Staleness Check: LEARNINGS.md must be updated in THIS session, not reused from prior work.

• Does each task entry reference current outputs (file paths, cell numbers)?
• If LEARNINGS.md is stale from a prior session, UPDATE it with fresh entries before claiming completion.

Stale LEARNINGS.md = false gate pass = unverified work = the user gets results no one actually checked.

5. CLAIM: Only if all tasks accounted for, write the completion sentinel, then proceed to validation:

Write(".planning/IMPLEMENT_COMPLETE.md", """---
status: COMPLETE
tasks_total: [N]
date: [ISO 8601]
---
All PLAN.md tasks complete and verified in LEARNINGS.md. ds-validate may proceed.
""")

If ANY task is missing from LEARNINGS.md, implement it before proceeding.

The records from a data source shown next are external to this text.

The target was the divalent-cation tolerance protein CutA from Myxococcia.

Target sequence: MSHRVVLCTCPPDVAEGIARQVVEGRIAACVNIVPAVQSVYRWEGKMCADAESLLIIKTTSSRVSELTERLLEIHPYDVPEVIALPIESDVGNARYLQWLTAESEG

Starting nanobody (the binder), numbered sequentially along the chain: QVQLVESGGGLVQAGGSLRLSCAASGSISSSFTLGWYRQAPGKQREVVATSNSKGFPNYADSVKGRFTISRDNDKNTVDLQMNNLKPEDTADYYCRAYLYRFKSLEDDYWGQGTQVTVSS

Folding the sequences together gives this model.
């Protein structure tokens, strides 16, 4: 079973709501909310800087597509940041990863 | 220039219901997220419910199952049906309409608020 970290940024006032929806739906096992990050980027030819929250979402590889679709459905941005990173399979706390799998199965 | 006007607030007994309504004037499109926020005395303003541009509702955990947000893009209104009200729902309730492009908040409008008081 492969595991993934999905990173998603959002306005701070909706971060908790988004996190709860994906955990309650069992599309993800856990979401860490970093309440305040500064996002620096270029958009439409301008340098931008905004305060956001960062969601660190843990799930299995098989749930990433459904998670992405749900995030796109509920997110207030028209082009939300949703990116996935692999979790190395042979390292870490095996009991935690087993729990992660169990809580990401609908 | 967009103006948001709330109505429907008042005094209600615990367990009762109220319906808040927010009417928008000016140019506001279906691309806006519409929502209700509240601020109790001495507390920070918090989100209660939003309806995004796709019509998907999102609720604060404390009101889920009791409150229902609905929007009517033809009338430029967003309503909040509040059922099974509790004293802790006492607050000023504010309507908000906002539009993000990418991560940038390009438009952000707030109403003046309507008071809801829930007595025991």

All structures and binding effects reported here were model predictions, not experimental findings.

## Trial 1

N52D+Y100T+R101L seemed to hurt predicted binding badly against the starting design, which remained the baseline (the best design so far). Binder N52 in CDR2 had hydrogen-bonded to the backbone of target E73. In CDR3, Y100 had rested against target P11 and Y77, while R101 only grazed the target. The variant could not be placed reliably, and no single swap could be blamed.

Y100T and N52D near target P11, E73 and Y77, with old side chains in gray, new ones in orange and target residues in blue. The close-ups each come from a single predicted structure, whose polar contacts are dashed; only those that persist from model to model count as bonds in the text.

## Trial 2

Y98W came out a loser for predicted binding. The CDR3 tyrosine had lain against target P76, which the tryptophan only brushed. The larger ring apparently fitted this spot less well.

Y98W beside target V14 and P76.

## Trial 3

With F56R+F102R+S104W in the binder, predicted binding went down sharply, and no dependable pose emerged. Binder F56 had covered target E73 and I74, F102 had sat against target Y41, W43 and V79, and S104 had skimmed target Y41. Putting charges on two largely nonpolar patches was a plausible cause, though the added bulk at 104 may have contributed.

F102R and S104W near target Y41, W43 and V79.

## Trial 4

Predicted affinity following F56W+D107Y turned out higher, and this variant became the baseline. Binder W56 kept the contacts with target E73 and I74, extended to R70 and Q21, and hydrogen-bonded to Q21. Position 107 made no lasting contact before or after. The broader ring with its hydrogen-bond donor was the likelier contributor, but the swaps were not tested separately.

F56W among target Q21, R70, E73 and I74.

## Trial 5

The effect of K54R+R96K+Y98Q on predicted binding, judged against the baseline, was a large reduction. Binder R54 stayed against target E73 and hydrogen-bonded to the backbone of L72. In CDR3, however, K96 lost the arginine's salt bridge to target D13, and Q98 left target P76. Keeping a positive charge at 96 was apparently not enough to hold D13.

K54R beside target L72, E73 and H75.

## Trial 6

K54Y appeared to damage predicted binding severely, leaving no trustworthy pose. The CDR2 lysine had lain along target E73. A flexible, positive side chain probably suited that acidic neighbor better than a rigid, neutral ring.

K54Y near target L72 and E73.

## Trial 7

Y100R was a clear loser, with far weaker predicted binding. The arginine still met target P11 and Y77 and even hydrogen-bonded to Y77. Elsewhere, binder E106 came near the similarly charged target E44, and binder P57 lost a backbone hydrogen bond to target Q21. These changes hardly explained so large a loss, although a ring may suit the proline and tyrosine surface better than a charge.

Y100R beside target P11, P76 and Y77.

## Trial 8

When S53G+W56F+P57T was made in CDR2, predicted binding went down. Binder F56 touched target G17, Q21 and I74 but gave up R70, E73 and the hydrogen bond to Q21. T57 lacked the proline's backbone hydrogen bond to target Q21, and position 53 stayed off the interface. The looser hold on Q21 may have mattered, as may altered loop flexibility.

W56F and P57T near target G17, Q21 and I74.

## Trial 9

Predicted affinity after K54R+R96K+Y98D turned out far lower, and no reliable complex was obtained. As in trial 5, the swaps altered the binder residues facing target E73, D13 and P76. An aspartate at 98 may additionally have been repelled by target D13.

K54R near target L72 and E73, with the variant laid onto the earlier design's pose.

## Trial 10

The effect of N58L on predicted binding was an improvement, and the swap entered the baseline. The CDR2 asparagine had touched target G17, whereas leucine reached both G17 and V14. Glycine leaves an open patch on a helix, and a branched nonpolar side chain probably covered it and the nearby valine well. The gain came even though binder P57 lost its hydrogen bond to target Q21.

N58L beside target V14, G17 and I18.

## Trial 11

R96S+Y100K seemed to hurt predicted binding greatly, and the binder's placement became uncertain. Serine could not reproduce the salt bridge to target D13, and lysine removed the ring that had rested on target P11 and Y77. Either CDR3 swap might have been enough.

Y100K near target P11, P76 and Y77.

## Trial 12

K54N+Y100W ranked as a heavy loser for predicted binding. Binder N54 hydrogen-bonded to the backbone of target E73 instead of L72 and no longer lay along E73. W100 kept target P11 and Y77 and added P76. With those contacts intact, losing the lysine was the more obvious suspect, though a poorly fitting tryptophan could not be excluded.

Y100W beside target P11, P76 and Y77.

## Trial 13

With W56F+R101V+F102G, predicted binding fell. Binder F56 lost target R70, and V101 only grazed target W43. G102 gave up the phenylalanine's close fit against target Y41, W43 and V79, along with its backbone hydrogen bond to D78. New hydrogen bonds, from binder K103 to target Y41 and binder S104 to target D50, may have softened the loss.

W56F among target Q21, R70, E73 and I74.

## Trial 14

Do NOT write the sentinel until the task counts match.

Claiming all tasks are done without checking LEARNINGS.md against PLAN.md is NOT HELPFUL — missing tasks mean incomplete analysis the user relies on.

Phase Complete

After passing the exit gate (sentinel written), IMMEDIATELY discover and read the validation phase: Read ${CLAUDE_SKILL_DIR}/../../skills/ds-validate/SKILL.md and follow its instructions. Follow its instructions to validate outputs before review.

This gate is hook-enforced: ds-validate declares a PreToolUse phase-gate-guard.py hook that blocks its validator dispatch until .planning/IMPLEMENT_COMPLETE.md exists with status: COMPLETE.